The trip resembled Sen. Obama's current version of speed travel, but without
the entourage, security and network coverage.
Armed with Arthur Frommer's "Europe on $5 a Day," we crammed as much as we
could into 18-hour days, hitting the museums, art galleries, cathedrals and
restaurants. When the tour ended, we had impressions and a slightly better
view of the world.
There is a difference, though, between a view of the world and a worldview.
A view of the world means you might like London and I might prefer Paris,
but each preference can be equally valid because it is a matter of
individual taste. A correct worldview is a way of not just looking at other
countries and people, but having an intellectual and moral center that
allows one to distinguish between good and evil; right and wrong; sound
economic, social and political policies and bad ones.
There is a reason America is what it is. The economic power and military
might are effects, not causes of America's greatness. It is because we offer
the lives of our young and much of our fortune to defend liberty for
ourselves and promote it for others that we are blessed with liberty. Too
many other countries - especially European countries - receive liberty as
America's gift, but contribute little to it.
This week, Europe will cheer Barack Obama as if he were Gen. Dwight
Eisenhower, the commander of Allied troops that liberated Europe from
Hitler; or John F. Kennedy before the Brandenburg Gate near the beginning of
the Berlin Wall; or Ronald Reagan in the same place near its collapse.

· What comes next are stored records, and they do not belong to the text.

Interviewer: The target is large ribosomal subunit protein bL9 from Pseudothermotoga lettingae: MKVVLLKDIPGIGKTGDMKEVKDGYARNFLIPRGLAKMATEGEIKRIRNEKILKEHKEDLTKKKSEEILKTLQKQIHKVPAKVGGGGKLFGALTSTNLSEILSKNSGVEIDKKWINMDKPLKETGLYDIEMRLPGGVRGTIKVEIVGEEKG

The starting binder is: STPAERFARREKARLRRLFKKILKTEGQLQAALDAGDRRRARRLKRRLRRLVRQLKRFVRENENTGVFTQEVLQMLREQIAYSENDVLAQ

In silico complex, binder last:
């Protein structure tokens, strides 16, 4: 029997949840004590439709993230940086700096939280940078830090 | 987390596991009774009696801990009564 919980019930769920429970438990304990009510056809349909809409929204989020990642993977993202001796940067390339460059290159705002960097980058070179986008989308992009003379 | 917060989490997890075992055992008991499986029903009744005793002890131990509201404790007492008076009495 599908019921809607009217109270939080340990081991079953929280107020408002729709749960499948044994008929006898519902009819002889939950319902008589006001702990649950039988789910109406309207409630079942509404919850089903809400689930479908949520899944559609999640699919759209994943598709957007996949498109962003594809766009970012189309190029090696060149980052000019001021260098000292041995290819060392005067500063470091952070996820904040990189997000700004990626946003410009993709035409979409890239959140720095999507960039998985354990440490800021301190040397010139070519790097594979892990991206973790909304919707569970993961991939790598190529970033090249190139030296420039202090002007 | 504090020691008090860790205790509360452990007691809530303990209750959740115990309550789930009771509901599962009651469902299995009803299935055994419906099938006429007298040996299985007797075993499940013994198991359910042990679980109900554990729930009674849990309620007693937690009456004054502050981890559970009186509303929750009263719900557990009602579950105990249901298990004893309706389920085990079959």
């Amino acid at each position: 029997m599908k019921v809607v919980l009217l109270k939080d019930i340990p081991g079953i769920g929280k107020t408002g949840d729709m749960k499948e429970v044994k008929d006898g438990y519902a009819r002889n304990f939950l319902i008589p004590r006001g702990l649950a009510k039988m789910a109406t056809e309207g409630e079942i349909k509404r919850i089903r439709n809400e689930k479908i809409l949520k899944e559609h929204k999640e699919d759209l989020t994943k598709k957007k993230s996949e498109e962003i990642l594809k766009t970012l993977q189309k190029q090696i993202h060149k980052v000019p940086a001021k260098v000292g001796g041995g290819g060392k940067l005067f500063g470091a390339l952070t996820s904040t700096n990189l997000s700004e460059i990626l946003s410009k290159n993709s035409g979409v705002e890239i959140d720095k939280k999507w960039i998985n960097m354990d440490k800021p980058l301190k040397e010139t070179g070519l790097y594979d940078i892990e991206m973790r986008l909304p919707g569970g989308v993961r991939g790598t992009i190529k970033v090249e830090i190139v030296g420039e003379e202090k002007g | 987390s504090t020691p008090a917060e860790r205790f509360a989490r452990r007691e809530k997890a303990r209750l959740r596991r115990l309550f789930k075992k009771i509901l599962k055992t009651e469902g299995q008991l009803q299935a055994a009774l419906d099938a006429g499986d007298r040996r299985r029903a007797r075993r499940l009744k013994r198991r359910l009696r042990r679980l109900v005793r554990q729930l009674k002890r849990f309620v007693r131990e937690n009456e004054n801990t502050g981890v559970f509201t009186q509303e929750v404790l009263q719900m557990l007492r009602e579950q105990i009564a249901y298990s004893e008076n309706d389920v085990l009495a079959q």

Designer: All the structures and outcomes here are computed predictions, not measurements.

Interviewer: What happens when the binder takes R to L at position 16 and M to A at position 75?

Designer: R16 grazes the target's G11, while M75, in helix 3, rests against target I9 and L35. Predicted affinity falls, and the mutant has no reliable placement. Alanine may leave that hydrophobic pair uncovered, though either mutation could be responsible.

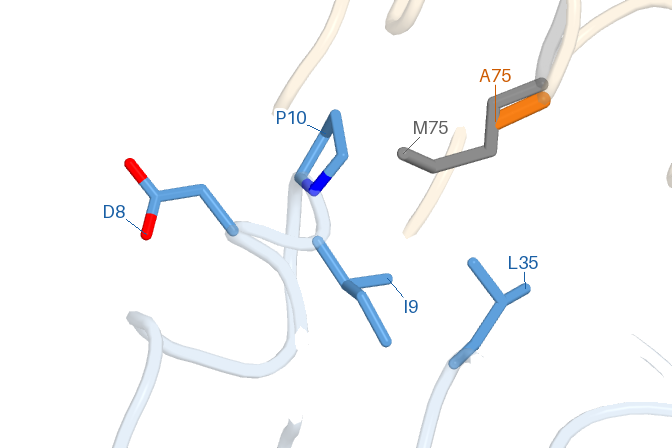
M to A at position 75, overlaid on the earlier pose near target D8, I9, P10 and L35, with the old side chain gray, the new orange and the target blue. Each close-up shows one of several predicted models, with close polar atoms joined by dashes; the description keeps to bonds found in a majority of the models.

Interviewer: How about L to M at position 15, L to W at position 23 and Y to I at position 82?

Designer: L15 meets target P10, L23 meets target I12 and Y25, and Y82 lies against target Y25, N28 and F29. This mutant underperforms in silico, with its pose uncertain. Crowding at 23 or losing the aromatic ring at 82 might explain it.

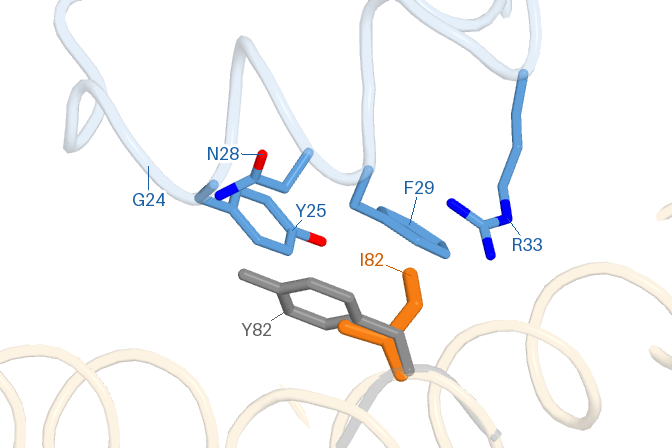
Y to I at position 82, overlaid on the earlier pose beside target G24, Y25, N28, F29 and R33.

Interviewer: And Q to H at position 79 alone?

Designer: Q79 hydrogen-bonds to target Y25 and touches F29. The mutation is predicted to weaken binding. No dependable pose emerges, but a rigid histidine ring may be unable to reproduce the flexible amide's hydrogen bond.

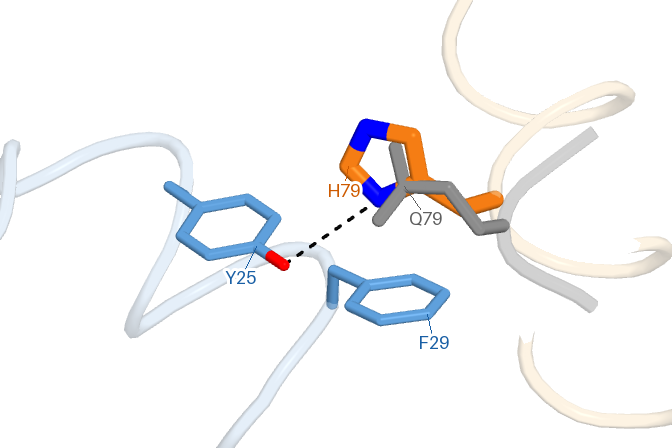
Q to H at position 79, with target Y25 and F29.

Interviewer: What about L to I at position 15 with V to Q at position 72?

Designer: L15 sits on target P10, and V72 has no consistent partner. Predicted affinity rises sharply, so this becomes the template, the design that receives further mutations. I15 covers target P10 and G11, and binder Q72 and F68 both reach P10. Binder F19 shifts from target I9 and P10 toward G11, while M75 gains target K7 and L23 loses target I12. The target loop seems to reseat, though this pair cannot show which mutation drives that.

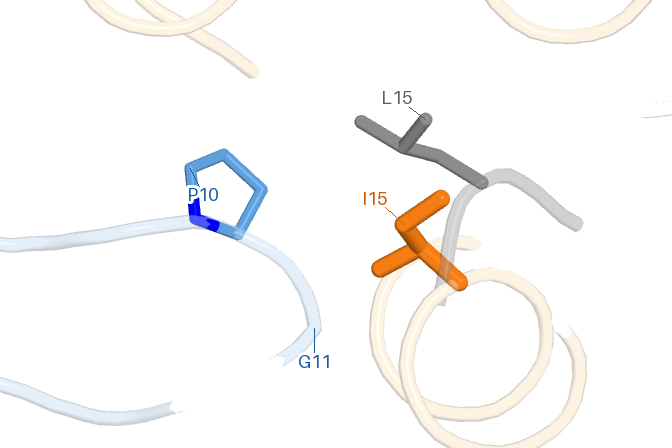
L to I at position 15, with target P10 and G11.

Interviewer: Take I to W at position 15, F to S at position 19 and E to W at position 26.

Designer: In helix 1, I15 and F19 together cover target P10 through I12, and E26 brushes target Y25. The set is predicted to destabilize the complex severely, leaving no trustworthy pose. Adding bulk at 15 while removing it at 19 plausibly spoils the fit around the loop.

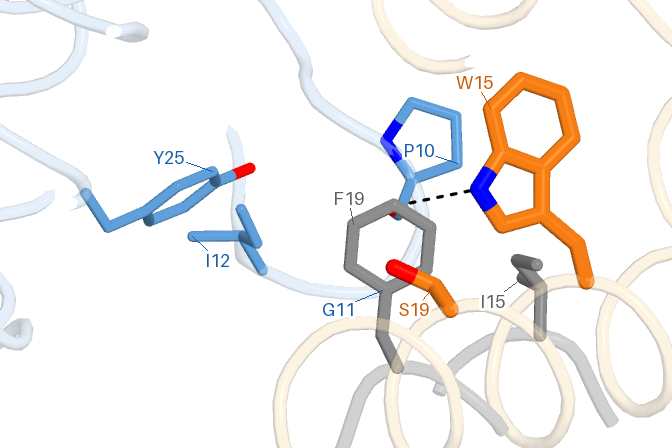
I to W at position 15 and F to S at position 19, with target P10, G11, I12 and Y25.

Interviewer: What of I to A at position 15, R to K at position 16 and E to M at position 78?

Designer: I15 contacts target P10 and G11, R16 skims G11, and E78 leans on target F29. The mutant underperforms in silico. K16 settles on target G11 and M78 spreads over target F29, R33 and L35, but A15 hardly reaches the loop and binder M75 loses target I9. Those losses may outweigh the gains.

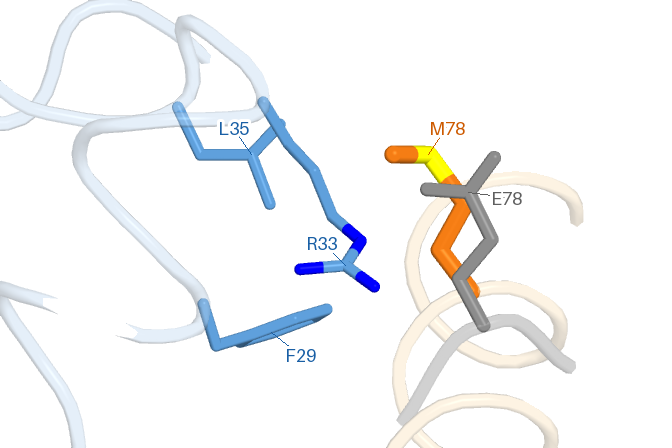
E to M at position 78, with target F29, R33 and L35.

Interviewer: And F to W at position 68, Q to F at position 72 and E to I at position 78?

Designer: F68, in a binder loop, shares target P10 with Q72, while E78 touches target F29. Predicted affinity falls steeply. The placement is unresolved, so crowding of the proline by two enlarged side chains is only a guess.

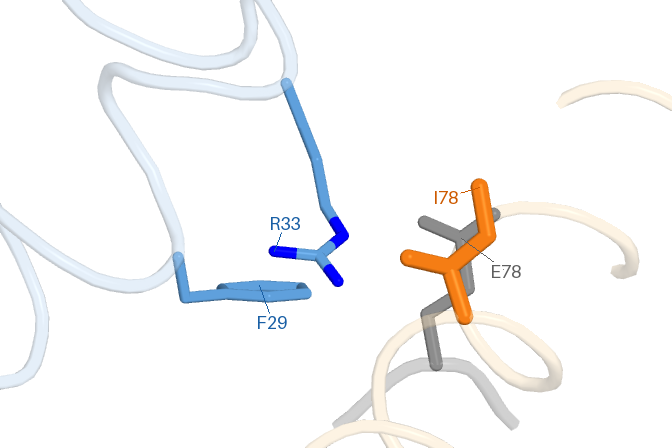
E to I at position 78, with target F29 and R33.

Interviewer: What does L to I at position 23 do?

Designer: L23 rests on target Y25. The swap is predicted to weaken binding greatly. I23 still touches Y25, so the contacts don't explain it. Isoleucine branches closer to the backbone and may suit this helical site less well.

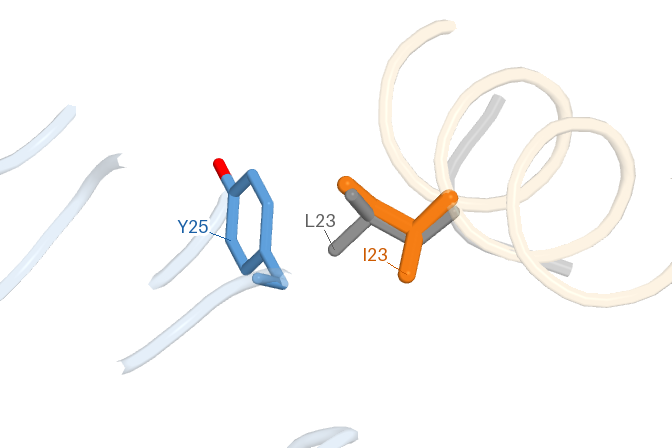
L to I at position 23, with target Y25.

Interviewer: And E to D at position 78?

Obama is no Eisenhower, Kennedy, or Reagan. He might be more like the Pied
Piper, leading Europeans to their doom. Does Europe believe that if it
follows Obama he will lead them away from world conflict? Blind faith in
Obama won't save Europe from war. Like the wise monkeys of the old Japanese
maxim, Europe neither sees nor hears evil. It sees no evil in Iraq or
Afghanistan; it sees no evil in the tide of immigration from countries that
believe freedom and pluralism are offensive. Twice Europe had to be rescued
by the United States and protected from the Soviets because it failed to
hear the thundering hoofs of approaching evil.